During the COVID crisis, many product segments have passed through the high costs that have been holding back since the beginning of this year (image 2), such as ready meals, meat, beverages, and dairy products, and medicine and medical supplies, because the government was not very strict and people still needed to buy them. even if things get more expensive However, there are a number of commodities that do not pass much cost, such as petroleum products, agricultural products, seafood, fruits and vegetables, building materials, and vehicles, because they are price-controlled products. Is it a product that people would buy less of if the price increased? The cost transmission capability of each product group reflects government subsidies and controls on retail prices, market structure, and competition among different industries.

World oil prices have not fully reflected domestic oil prices. because the government has helped to stop it.

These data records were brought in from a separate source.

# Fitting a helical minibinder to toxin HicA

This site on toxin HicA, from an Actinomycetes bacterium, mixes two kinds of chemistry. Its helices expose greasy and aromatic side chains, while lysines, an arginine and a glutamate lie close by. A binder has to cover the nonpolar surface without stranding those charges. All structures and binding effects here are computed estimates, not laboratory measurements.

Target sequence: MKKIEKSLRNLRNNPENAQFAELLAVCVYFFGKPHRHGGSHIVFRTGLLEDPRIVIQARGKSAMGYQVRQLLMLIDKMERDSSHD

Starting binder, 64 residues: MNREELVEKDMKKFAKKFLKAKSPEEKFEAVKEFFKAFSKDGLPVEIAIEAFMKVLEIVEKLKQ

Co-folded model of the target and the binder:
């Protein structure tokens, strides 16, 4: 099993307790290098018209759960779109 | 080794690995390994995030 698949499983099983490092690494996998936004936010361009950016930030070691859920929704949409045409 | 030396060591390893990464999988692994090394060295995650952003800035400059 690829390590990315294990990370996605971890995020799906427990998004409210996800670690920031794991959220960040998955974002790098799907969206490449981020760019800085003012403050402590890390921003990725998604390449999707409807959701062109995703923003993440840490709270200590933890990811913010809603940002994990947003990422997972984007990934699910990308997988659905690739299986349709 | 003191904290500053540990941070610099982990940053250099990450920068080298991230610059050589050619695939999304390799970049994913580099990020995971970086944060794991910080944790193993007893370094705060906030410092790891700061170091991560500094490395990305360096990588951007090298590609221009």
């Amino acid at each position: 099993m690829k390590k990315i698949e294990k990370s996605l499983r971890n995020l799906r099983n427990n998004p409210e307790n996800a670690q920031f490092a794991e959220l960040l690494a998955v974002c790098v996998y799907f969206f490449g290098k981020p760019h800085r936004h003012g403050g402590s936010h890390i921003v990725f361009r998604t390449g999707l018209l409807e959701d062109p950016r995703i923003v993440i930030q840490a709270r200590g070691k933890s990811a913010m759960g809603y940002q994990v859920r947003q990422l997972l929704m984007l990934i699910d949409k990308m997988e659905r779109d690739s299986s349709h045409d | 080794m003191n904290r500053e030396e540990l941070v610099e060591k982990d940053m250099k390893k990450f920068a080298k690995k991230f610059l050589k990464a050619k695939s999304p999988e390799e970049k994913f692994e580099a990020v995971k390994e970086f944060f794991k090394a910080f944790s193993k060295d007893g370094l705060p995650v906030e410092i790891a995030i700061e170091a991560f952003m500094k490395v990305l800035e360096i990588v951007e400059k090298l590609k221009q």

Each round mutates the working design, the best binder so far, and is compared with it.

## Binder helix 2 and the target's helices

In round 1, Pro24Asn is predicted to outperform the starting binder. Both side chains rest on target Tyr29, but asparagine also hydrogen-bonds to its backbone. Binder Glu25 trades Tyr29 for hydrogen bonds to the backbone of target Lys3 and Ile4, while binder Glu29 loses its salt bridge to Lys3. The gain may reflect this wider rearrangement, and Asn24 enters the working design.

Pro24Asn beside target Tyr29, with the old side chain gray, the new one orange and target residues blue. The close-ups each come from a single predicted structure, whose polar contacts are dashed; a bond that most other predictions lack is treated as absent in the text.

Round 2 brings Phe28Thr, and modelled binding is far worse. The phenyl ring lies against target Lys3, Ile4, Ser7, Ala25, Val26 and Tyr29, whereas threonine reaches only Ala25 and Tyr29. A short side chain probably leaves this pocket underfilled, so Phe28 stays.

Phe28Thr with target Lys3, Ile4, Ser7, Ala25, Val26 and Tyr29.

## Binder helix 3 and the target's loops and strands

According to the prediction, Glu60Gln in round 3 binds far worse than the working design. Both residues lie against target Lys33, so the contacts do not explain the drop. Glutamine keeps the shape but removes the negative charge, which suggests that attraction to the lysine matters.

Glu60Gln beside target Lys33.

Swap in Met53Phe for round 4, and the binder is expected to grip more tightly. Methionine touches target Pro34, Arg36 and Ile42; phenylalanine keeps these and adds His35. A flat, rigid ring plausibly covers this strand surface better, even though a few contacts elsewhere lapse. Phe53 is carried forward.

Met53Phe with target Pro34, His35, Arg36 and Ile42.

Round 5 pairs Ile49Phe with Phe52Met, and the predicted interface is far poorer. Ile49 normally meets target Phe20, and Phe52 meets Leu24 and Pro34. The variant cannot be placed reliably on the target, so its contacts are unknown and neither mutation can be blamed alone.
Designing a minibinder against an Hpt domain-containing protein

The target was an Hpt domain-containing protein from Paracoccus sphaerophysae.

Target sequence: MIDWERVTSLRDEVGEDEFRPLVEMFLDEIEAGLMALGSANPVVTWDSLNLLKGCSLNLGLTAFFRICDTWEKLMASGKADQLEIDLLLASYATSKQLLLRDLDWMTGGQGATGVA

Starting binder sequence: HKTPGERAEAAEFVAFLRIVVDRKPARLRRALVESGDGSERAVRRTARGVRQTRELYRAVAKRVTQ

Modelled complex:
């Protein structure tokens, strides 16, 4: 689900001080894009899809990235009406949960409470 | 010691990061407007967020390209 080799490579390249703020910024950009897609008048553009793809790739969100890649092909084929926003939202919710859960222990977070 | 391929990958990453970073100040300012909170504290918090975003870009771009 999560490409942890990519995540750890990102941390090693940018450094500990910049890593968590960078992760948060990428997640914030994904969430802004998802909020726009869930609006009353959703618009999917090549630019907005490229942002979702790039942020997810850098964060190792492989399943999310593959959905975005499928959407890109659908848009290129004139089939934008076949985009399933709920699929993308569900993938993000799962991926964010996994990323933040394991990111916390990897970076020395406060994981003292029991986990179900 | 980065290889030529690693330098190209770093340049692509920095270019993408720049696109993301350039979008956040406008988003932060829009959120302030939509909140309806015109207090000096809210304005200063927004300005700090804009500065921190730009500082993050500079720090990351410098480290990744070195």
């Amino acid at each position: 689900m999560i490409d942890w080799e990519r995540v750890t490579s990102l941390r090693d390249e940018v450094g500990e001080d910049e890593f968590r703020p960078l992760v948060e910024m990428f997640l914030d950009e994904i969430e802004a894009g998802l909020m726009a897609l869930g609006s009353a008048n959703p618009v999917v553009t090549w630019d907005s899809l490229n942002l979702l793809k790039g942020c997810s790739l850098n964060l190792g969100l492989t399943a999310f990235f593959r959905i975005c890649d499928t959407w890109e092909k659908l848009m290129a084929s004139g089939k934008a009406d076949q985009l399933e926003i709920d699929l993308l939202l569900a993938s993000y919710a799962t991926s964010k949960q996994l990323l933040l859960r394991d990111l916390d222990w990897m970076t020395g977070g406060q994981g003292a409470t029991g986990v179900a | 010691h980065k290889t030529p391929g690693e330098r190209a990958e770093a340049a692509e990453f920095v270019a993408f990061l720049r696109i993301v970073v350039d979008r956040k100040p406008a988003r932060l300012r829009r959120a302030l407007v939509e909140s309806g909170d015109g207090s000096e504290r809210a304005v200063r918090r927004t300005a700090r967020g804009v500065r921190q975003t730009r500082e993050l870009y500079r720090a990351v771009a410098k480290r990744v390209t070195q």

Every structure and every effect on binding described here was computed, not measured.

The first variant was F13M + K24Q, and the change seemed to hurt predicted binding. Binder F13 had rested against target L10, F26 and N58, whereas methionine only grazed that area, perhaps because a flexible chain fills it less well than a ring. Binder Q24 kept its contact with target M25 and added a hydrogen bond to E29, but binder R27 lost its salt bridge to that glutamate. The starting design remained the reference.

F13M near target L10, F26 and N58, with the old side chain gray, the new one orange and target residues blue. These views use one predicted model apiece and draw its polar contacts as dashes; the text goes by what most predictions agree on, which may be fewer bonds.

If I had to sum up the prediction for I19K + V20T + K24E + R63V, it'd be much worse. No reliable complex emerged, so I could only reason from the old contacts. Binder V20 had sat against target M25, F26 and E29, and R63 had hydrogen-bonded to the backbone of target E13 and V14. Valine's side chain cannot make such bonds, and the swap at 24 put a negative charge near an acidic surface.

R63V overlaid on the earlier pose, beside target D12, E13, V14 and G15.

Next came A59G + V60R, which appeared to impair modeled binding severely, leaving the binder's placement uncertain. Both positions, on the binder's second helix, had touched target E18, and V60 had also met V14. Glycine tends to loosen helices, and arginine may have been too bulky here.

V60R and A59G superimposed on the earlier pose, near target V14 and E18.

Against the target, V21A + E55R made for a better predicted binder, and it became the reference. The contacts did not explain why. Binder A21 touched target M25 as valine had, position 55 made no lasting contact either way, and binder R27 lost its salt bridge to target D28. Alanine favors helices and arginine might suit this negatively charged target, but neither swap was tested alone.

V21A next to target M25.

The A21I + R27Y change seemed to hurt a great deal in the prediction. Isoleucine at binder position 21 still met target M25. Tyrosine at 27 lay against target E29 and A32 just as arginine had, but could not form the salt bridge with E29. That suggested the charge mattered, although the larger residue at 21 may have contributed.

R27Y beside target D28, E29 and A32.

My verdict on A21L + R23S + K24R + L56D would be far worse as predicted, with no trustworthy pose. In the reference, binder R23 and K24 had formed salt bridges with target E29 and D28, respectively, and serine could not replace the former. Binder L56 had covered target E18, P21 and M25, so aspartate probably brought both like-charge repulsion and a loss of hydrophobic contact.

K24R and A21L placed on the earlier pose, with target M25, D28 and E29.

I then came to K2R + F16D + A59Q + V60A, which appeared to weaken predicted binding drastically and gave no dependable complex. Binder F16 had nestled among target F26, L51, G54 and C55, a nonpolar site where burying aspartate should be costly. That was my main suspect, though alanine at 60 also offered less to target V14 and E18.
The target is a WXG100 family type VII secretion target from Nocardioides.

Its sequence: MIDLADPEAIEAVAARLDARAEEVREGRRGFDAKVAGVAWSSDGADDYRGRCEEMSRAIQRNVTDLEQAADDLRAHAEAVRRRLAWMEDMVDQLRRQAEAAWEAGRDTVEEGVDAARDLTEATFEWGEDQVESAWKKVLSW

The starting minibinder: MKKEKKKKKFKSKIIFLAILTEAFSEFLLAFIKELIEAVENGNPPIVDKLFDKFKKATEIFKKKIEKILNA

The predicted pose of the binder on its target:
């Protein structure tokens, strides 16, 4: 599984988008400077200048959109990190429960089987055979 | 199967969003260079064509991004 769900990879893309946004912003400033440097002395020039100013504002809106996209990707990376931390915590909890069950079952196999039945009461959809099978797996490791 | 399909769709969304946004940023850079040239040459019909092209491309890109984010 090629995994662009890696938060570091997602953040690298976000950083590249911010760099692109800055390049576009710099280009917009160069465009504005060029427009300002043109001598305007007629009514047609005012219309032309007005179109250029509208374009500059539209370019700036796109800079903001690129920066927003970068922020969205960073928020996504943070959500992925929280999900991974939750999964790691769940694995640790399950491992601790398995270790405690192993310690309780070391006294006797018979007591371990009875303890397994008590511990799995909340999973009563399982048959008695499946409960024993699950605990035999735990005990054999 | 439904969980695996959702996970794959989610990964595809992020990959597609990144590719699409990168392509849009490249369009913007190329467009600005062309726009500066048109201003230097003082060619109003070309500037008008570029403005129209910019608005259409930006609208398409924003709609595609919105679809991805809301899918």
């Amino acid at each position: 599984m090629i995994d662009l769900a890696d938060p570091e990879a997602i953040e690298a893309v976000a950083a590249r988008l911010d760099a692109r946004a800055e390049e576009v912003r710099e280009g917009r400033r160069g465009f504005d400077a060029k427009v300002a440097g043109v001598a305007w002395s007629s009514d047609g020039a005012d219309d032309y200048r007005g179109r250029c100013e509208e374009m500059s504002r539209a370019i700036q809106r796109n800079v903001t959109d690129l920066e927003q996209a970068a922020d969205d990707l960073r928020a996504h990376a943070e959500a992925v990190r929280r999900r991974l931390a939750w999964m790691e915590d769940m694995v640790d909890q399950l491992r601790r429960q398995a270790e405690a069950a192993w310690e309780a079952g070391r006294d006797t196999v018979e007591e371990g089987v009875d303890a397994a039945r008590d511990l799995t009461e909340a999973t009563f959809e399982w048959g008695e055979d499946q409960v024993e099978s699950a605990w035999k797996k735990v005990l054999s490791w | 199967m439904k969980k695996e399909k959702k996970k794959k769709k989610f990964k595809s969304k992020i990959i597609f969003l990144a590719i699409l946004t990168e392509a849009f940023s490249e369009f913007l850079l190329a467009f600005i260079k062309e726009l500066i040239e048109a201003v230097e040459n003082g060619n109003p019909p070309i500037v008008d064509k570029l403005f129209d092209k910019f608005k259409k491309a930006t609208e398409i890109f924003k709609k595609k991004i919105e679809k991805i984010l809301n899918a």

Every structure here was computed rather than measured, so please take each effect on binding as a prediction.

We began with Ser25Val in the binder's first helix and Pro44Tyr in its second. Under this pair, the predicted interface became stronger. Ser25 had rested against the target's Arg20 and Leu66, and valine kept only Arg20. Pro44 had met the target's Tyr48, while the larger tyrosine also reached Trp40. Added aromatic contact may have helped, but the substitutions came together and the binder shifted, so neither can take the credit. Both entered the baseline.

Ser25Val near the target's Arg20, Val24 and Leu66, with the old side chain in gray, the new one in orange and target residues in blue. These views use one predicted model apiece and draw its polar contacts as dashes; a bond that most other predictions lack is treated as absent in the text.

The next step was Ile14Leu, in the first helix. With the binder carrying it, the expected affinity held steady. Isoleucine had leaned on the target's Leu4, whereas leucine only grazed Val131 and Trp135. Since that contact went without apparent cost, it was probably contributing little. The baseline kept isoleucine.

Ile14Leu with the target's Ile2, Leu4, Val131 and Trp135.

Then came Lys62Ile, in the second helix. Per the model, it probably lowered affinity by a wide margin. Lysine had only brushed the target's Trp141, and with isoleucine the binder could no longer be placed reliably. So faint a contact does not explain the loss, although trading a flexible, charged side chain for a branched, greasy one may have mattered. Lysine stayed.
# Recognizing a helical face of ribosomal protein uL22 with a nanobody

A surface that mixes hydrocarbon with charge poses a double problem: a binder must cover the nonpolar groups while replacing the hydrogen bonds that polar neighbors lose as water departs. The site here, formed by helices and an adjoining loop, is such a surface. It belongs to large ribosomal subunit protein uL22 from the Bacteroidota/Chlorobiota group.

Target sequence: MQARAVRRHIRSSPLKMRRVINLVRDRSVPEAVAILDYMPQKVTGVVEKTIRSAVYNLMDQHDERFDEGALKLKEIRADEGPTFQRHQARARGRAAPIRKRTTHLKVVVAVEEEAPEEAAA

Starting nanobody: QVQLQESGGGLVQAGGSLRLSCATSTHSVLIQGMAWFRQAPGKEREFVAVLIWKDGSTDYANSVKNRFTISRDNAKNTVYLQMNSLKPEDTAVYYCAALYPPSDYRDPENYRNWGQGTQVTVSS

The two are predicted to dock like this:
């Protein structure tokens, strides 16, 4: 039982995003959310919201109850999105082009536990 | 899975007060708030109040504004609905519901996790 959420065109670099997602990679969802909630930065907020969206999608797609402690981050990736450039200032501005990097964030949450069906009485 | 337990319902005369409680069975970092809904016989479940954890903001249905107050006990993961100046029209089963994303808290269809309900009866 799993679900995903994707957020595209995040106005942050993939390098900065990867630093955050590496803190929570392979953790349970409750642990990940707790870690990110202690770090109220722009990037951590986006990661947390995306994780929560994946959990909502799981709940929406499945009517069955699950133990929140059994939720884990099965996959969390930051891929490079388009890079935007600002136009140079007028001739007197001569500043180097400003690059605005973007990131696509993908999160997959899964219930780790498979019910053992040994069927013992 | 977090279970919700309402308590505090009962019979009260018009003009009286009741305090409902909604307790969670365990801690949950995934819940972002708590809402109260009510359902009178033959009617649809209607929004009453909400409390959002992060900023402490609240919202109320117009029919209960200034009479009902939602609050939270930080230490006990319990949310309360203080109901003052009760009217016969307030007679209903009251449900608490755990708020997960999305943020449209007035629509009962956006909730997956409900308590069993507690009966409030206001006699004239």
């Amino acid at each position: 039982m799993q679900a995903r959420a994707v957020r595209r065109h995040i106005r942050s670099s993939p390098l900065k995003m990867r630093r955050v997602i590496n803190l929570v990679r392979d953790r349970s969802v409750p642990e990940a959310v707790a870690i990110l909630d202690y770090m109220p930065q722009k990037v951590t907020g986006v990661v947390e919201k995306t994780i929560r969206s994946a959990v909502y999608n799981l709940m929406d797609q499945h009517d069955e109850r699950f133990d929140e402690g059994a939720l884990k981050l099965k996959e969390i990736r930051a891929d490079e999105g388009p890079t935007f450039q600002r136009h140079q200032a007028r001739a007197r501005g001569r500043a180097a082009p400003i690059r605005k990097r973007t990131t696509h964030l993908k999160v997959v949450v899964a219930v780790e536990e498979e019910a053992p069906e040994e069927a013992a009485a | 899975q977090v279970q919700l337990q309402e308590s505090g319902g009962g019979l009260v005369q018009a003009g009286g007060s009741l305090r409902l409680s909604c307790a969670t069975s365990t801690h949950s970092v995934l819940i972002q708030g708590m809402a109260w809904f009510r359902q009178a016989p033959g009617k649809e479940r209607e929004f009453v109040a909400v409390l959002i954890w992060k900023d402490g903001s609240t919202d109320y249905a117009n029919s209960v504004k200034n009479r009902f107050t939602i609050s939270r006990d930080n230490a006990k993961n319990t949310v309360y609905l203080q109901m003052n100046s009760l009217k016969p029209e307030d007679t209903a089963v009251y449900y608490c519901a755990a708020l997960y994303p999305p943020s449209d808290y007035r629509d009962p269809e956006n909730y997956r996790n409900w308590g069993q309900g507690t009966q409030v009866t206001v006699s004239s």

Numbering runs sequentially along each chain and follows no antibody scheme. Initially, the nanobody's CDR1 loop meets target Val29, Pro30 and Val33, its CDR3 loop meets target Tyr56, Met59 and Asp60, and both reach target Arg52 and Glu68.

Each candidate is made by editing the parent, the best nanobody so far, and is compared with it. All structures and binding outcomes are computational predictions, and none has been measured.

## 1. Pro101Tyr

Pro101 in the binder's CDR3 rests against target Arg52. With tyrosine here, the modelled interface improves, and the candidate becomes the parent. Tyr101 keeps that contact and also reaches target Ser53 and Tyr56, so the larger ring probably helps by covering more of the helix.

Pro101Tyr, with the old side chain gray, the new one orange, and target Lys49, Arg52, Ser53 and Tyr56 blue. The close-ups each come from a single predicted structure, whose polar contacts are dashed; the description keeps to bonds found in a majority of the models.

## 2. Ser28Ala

The high world oil prices have not fully reflected the domestic oil prices. because governments around the world are reducing the effect. Especially since the beginning of this year (image 3), even the main industrialized economies have flexibly released the transmission mechanism from world prices to domestic prices relatively. Instead, it was found that since the beginning of this year, the government has helped to support the domestic oil price more than before. For developing countries Allowing high world oil prices to be passed on to lower domestic oil prices than developed countries but delaying it like this won’t last long. because government finances around the world have already decreased a lot. Therefore, we may see a tendency to gradually pass more expensive energy costs onto domestic retail oil prices. just like what is happening in Thailand right now.
The impact on global energy prices is consistent with studies that show that if global commodities prices are high, transmission along the domestic price chains of different countries will see some transmission (partial), whether it is the main industrial economies or developing countries. The impact on the producer’s price will be greater than the impact on the consumer price. Another interesting finding is that the transmission of high global commodity prices to producer prices is evident in both major industrial economies and developing economies. But the effect on consumer prices is evident only in the major industrial economies. which reflects the fact that governments in developing countries typically have measures in place to help slow down consumer prices in their country in order to avoid being affected by more volatile global commodity prices.
Finally, global costs are being passed on to domestic prices. It’s happening all over the world. It may happen slowly or quickly, more or less, depending on the government’s ability to temporarily block it and the producer’s ability to bear the cost. to wait for the moment to pass the cost to the buyer’s price. Tracking the direction of producer inflation and consumer inflation, as well as understanding the mechanism of cost transmission from producer to consumer by product category, with different market structure behaviors, It will help signal to all parties to prepare to adjust to mitigate the impact that may spread early.

Dr. Thitima Chucherd
Monetary Policy Department
Column “Bang Khun Phrom Chuankid,” Thairath Newspaper
The issue date is June 18, 2022.
This article is a personal opinion. which does not necessarily correspond to the opinions of the Bank of Thailand.